Mr. Zoeller is not even trying to hide this hypocrisy. In his recent brief asking the Indiana Supreme Court to reconsider the Elkhart 4 case the lawyers from the Attorney General’s office keep suggesting that the recent ruling goes against the “intent of the legislature as applied in case law.” (read brief here – State Asks for Re-hearing)

Mr. Zoeller seems to believe it is OK for the court to change a law only if the new interpretation is acceptable to his political leanings. If the court interprets (or re-interprets) a law in a way Mr. Zoeller does not approve he then goes after the court with statements like,

“Legislature – and not the courts – is the proper forum for changing our statutes.”

Mr.
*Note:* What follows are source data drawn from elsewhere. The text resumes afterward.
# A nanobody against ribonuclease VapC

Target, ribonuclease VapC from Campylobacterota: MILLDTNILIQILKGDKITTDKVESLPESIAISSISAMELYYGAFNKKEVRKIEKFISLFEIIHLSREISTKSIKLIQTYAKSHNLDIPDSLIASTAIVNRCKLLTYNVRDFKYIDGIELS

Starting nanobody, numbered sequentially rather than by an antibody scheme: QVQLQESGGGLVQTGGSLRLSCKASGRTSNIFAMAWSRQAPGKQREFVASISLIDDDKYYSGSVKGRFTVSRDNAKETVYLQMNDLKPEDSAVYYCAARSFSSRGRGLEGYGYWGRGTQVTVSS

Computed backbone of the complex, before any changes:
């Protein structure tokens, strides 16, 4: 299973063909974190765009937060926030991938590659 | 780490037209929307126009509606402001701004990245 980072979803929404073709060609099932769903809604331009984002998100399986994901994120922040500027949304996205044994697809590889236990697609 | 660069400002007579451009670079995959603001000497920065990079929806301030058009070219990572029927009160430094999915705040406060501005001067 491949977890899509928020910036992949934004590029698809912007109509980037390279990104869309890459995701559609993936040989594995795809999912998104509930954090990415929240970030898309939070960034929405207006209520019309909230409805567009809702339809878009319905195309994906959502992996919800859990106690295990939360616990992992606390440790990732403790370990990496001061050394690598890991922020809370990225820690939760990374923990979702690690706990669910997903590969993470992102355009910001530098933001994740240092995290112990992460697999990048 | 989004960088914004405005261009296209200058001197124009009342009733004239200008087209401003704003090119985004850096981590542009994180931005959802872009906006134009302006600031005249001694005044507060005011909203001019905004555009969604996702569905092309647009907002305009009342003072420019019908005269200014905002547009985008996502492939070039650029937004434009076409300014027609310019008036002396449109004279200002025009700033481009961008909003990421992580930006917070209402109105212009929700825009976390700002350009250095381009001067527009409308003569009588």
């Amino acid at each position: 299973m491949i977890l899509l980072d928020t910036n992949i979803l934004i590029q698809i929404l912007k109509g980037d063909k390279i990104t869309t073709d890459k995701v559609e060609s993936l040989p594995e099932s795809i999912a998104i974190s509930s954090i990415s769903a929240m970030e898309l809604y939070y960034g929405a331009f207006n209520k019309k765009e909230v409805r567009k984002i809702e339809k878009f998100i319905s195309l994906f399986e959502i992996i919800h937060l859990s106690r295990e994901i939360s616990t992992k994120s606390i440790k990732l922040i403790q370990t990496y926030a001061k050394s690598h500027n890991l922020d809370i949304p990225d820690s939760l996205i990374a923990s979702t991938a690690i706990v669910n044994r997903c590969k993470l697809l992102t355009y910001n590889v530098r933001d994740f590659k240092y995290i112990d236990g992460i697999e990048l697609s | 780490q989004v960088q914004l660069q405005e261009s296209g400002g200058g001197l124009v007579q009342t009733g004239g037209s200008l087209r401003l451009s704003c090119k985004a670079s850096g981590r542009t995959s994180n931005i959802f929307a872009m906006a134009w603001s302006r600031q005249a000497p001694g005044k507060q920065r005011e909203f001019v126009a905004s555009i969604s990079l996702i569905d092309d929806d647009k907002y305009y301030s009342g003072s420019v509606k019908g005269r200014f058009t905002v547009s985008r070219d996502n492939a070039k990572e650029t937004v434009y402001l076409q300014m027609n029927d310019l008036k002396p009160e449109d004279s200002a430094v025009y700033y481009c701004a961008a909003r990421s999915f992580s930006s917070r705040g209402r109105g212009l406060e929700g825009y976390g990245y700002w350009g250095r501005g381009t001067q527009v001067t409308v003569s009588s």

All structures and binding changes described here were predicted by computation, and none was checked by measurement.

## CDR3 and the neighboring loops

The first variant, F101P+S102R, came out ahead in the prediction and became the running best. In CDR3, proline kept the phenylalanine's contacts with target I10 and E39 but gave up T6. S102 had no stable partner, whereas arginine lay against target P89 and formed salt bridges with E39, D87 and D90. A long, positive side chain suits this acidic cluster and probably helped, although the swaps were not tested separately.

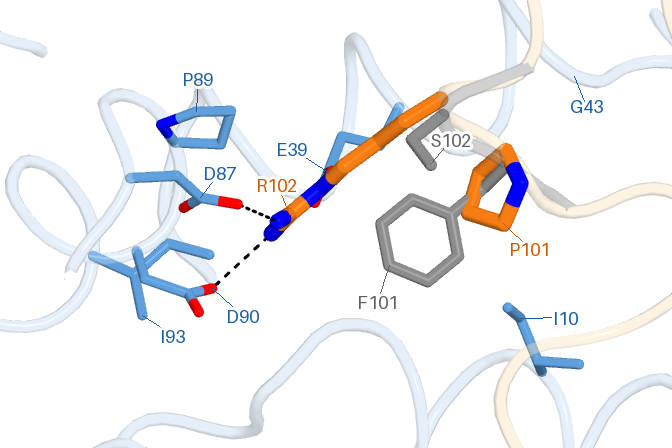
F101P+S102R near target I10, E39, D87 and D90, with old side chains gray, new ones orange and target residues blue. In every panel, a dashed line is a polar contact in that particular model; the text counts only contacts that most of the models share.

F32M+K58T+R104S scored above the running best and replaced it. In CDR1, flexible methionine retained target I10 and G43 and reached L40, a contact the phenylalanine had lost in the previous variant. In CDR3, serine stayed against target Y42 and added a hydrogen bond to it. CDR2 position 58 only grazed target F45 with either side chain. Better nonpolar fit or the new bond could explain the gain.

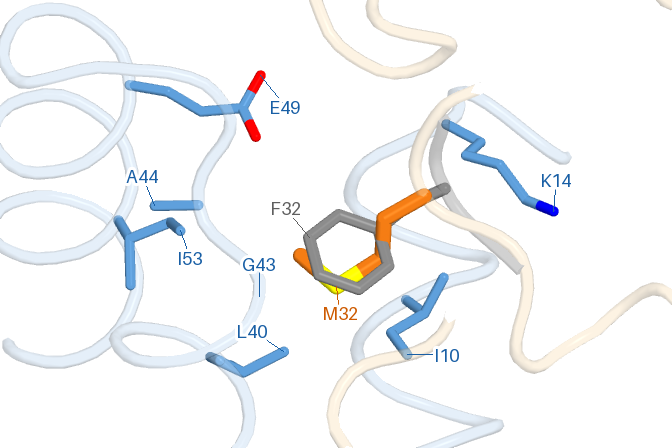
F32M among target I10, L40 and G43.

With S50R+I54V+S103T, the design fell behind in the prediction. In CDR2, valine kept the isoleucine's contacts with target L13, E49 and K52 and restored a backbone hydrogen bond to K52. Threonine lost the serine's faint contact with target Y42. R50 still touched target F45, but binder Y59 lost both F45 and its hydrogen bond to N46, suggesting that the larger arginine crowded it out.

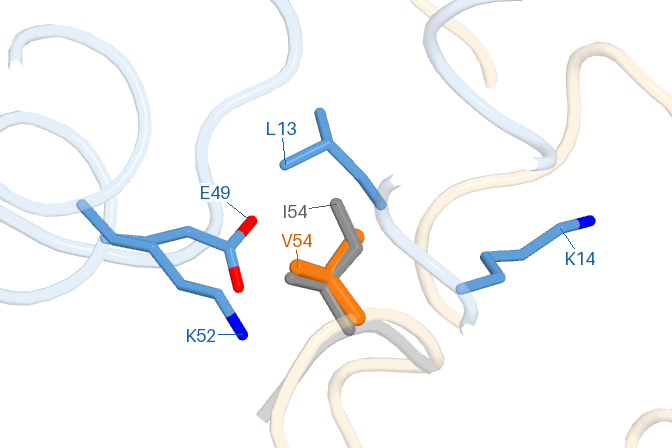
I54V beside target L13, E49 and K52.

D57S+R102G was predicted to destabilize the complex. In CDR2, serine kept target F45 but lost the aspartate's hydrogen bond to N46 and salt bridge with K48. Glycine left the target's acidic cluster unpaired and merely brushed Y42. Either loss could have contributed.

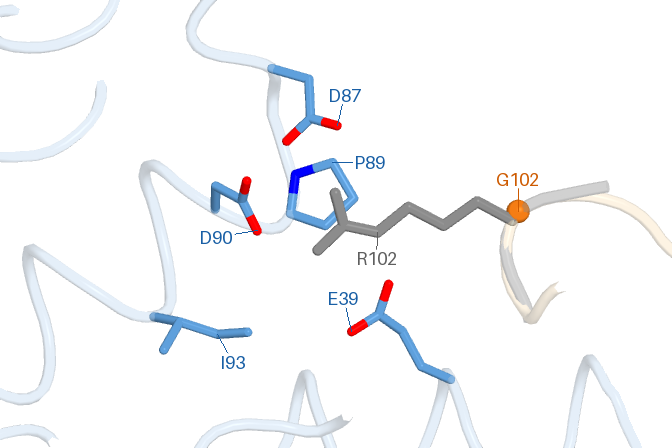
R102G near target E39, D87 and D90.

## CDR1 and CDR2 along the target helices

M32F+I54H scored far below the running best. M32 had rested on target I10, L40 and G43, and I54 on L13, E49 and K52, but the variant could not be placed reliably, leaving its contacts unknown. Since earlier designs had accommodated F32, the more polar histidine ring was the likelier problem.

Zoeller’s statement on September 18, 2015 was hypocritical. Reporters like Kristine Guerra of the Indianapolis Star and the Indiana Law Blog have given Mr. Zoeller a free ride by refusing to call him on this hypocrisy. Why are they not asking Mr. Zoeller where he was in 1999 and why he was not protesting the Supreme Court decision in Palmer, which re-interpreted the felony murder law?  If Mr. Zoeller truly believed his statement then the Palmer ruling would be just as offensive to him as the Elkhart 4 ruling seems to be.

END NOTES

** In an interview with WSBT Dvorak points to rulings like Palmer as the reason why the law applied to the Elkhart 4.

*** Shumm goes into great detail in the briefs filed on behalf of the Indiana Public Defender Council — LaymanAmicusIndianaPublicDefendersCouncil

**** In minute 26:58 of the Elkhart 4 hearing before the Indiana Supreme Court the state lawyer argued that the “language of the statute is clear”.  Justice Massa interrupted the lawyer and challenged him saying,

“ Well it’s clear when read in conjunction with our holding in Palmer. I think Counsel for the Appellant {Elkhart 4} is arguing that we ought to construe the statute according to its plain meaning, ‘kills’ means ‘kills’ and if the legislature wanted it to be broader then they should use language like ‘contributes to the death’”.